I now hang out with other girls. That is what is so exciting about being a girl, is having girlfriends. We could not drink alcohol just yet, but we drank coffee and mocha and cappuccino. We talked about so many good things. We laughed and we cried together. One of the girls, Michelle, and I became bosom buddies. There were times that we went over to her apartment, and we soon discover the joy of being lesbians and ecstasy at bringing each other to a climax. We talked about boys. Michelle was staunchly a lesbian. I was maybe bisexual. I moved in with her. My family was sad to see me go. It was time to move on. I still visited them.
My first encounter with a boy was a guy named Matt. He and I went on several dates and then he invited me to his apartment. He had wine there, so I imbibed, and had too much. He made love to me, and I did not resist. He must have penetrated me. I did not have periods, but several weeks after our intercourse, I found myself nauseous. I finally went and had myself tested. I was pregnant. How could this be? I contacted TransformU, and they acknowledged that they sometimes included an ovum. An ovum typically exists for only 12 to 24 hours, but they had discovered a way to preserve it inside a nanobot. I was pissed. How dare they do this to me! I thought about a D and C, but then I thought, “Why not have a baby?” I was a girl.
I won’t drag you through all the ins and outs of my pregnancy.
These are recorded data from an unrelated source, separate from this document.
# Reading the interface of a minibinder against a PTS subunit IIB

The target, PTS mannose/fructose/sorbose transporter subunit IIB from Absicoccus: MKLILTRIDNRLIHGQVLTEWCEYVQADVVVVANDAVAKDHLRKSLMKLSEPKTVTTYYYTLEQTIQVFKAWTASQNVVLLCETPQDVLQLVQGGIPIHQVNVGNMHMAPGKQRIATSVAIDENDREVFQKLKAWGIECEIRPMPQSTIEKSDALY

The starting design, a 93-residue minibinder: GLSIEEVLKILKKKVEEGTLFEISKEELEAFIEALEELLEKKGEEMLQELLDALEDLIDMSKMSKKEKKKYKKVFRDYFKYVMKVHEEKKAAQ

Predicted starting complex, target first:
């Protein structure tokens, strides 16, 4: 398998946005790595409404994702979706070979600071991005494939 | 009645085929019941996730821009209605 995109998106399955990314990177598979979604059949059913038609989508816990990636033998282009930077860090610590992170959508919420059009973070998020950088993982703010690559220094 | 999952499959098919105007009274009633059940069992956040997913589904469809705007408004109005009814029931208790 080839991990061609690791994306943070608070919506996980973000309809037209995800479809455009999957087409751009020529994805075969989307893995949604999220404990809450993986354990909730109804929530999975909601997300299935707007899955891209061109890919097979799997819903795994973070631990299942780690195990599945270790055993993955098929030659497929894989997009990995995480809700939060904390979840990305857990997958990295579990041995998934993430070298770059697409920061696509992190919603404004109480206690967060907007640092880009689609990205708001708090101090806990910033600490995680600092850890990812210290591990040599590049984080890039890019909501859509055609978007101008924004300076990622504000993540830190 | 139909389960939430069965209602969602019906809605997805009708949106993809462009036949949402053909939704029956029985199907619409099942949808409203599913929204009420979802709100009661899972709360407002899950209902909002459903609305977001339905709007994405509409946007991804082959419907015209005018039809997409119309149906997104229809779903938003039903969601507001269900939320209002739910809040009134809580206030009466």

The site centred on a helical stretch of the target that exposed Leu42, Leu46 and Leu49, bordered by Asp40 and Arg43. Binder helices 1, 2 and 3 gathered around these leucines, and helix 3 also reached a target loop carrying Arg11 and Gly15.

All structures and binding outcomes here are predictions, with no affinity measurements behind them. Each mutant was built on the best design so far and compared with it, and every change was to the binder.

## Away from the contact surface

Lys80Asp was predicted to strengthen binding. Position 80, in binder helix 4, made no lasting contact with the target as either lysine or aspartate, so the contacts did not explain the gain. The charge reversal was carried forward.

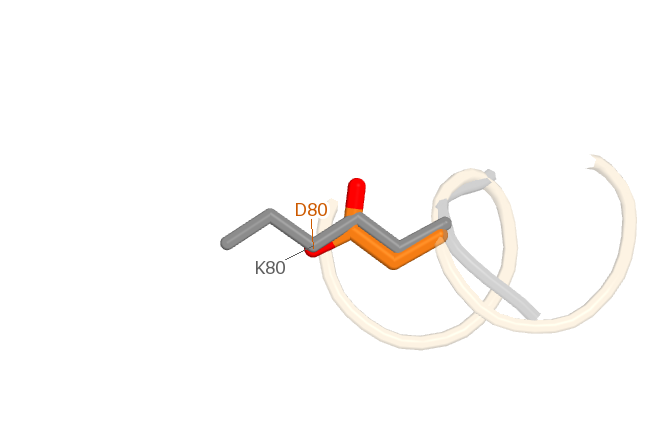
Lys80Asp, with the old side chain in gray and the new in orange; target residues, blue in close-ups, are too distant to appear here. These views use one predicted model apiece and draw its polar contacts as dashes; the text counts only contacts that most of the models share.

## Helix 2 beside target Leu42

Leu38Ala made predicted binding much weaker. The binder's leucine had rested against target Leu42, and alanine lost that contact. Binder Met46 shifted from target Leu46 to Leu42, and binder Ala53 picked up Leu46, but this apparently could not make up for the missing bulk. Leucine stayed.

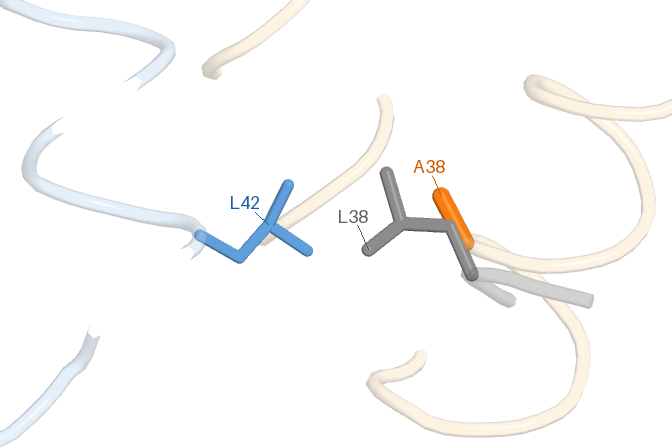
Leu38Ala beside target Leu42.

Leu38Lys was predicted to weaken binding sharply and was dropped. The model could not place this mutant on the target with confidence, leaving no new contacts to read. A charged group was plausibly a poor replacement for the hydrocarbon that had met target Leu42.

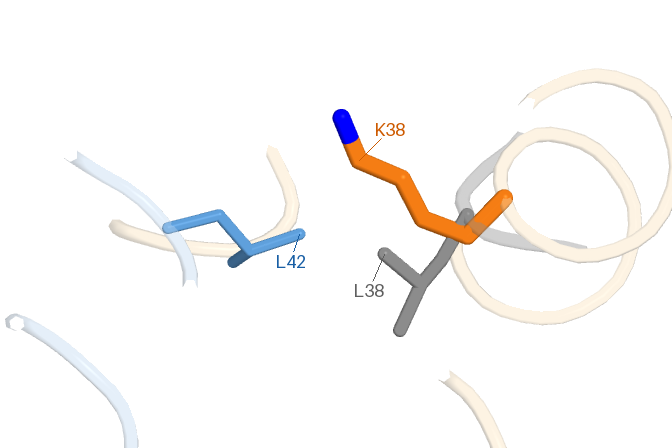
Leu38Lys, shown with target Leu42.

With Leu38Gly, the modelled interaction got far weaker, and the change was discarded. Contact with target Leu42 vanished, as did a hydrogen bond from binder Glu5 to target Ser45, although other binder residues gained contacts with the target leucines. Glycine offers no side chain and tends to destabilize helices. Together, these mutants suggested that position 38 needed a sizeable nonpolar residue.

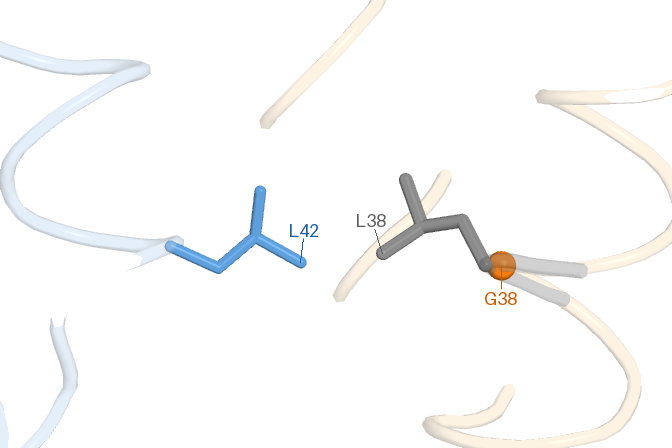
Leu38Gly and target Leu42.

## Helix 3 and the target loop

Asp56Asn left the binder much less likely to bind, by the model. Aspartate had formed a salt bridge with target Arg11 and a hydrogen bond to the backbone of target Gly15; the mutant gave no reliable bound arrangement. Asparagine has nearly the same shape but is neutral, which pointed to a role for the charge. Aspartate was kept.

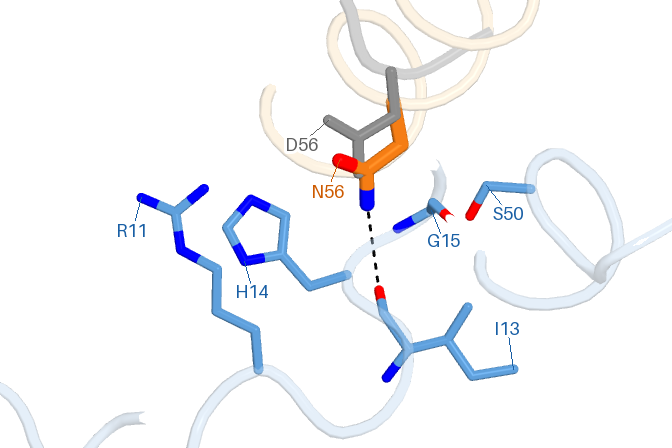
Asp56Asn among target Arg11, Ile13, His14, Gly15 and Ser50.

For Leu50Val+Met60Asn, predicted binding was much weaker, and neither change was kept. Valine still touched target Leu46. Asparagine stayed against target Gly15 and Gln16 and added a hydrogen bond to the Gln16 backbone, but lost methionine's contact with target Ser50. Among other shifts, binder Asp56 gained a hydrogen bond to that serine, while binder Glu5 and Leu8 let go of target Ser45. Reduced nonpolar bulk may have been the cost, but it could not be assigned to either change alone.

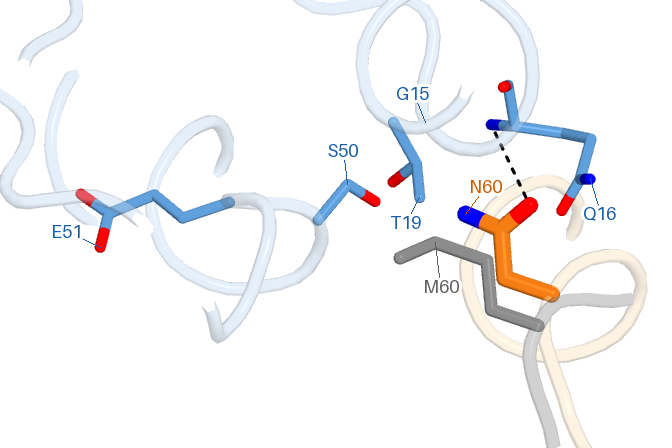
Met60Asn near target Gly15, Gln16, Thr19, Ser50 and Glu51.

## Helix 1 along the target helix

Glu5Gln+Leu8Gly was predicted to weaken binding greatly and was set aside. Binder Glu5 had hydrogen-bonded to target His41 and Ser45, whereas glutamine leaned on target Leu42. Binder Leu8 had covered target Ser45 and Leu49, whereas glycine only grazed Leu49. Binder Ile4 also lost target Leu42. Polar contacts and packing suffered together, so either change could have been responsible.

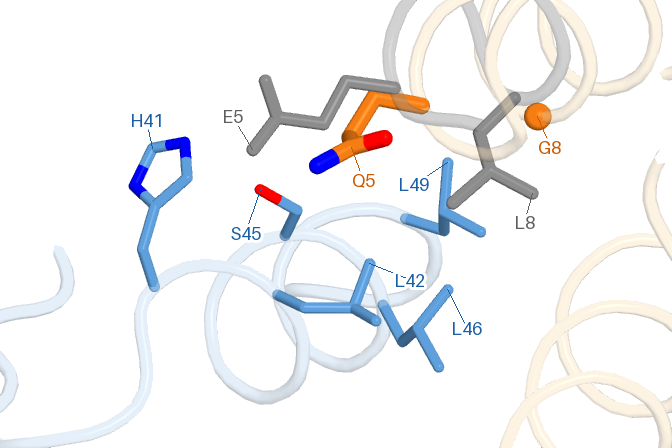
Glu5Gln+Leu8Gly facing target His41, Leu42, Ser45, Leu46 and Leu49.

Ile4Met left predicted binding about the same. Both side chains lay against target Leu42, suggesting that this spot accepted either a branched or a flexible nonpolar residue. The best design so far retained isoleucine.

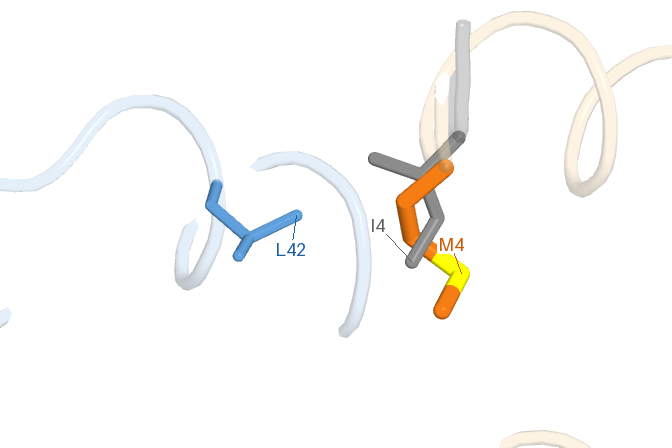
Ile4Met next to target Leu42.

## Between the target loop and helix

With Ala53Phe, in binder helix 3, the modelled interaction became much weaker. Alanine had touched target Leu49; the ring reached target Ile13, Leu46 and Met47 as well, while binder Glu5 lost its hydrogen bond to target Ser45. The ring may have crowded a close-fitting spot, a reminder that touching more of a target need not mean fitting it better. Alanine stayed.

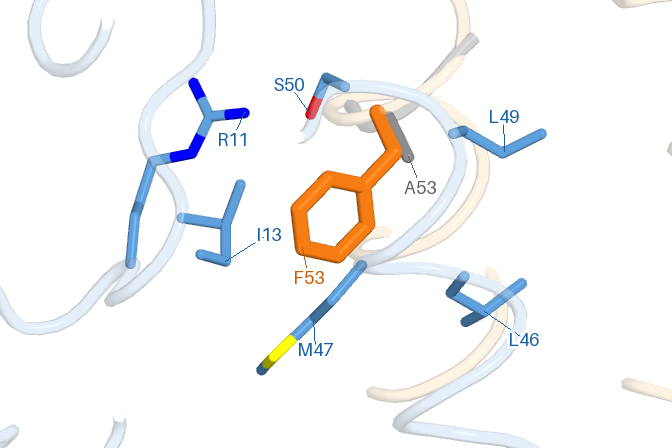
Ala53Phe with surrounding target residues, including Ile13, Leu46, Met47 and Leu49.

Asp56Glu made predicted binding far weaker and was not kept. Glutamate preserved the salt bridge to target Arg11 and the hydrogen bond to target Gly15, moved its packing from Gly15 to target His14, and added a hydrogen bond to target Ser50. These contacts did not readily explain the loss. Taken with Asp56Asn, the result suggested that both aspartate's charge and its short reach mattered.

My morning sickness lasted for a couple of months. I was at about five months when I started feeling the baby kicking. What a strange sensation to have someone living inside you. I opted to go with a natural childbirth. I knew that there would be some pain, but I thought, “Why not have a baby naturally?” So, I had a few false starts with Braxton-Hicks contractions, but, hey, why not have a few practice runs to the hospital? Finally, the day came, actually night, when I went to the hospital for real. Labor was a bit rough, but nothing to complain about. I was blessed with a baby girl, who I named Michelle after my bosom buddy. She had blonde hair just like me.
I was surprised, but my nanobot breasts actually produced milk. My breasts were a size E for a time. That was a really strange experience, having a baby sucking on my nipples. My daughter is now a precocious four-year-old. Whatever possessed me to write out my experience with TransformU for you to read? I don’t know. I guess I just wanted someone to know what a delightful experience it has been. Oh, it is unbelievable and incredible, and I had a few rough spots, but I would still do it all over again. Should you try TransformU? Only if you are willing to go through an uncomfortable hour of transition and have people doubt your real identity and go through the challenging process of getting your identity changed. But it is worth the trouble.
One more thing. I need to tell you about Amanda and me. We would get together regularly for a bite to eat. One day, Amanda confided in me that she was uncomfortable with her gender. She was now a senior in high school, almost the age when I transitioned. She asked me, “What should I do?” I said, “You could take the route I took, but it’s expensive, you don’t have a good paying job yet, and there is all the trouble getting people to believe you. It’s almost worth it to go the usual road of transitioning, which involves hormonal treatment and surgery. I think you should have a heart-to-heart talk with Mom and Dad. “But you turned out so good.” “Maybe your parents would help you. Just remember to get fingerprinted first.” She smiled.